I hated the way I had to walk past the shopping centre everywhere I walked: to work, to the supermarket, to the train station. I hated the fact I might walk into any member of that family at any point, and I hated that so much that I became afraid to leave the house alone. I hated the hills, and the scenery, and the lochs- a reminder that I was nowhere near anything I could call home. I hated the theatre, because we’d been there. I hated the lovely little pub at the top of the road, with its outdoor terrace and fabulous selection of real ales, because we’d sat there. I hated the river we walked along, and I hated the cafe I walked past between my offices as we had drank hot chocolates and watched the world pass by there.

The city watched me as I was forced to set my own sun. It watched me cry, alone in my room, as I dropped almost a stone in weight over little more than a month. It watched me begin to believe that happiness wasn’t for me, that I was only deserving of, and destined for, bad things.

But, wait. It’s three years later, and I’m sat by the same river. It is beautiful. The sun shines off the banks, and brings out the green against the grey blue waters as it swirls in a way only this river does. As my gaze continues along the river, I reach the islands. The islands I watched my best friend and daughter Race for Life through, at a time where I could barely move.

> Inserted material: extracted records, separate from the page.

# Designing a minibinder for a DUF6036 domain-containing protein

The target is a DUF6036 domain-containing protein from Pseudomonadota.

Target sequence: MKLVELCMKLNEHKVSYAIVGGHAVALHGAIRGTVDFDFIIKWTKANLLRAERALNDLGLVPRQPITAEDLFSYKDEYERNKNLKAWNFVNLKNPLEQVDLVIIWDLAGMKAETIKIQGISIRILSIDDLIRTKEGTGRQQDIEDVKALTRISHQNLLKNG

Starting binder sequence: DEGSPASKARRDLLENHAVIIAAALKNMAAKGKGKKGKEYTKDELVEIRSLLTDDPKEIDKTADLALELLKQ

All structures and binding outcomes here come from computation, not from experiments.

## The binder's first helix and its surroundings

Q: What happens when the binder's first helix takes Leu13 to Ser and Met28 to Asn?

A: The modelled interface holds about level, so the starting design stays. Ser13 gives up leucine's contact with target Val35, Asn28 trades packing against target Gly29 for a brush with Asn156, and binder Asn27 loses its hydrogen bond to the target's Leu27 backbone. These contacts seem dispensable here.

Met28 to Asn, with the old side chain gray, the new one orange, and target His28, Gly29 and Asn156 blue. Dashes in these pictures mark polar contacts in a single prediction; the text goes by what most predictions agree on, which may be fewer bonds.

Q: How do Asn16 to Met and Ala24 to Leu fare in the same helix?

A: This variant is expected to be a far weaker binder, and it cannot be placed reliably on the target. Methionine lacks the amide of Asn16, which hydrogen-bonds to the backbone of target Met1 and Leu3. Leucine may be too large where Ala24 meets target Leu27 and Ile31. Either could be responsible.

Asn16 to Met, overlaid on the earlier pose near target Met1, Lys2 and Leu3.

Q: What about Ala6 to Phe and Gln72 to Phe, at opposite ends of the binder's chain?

The islands I ventured to, and hid in, listening to audiobooks until the gates closed. The islands I walked through with some wonderful people in my life, and on which I almost fell of a bench in the middle of a kiss.

But there’s not just the river. This city is huge, and full of memories. There’s the bar which, one evening, I sat and listened to folk music with Scotland’s number one Paul Simon fan. The person I would try to climb a Munro with, and instead fuck on its grassy slopes, and who I’d later fall asleep near listening to Pet Sounds. There’s the marina, and the boat I’d admired from a distance for three weeks, and got to throughly admire from the inside on three delicious occasions- probably the only time in my life I will watch a bottle nose dolphin play about in the waters, as I’m being fucked from behind.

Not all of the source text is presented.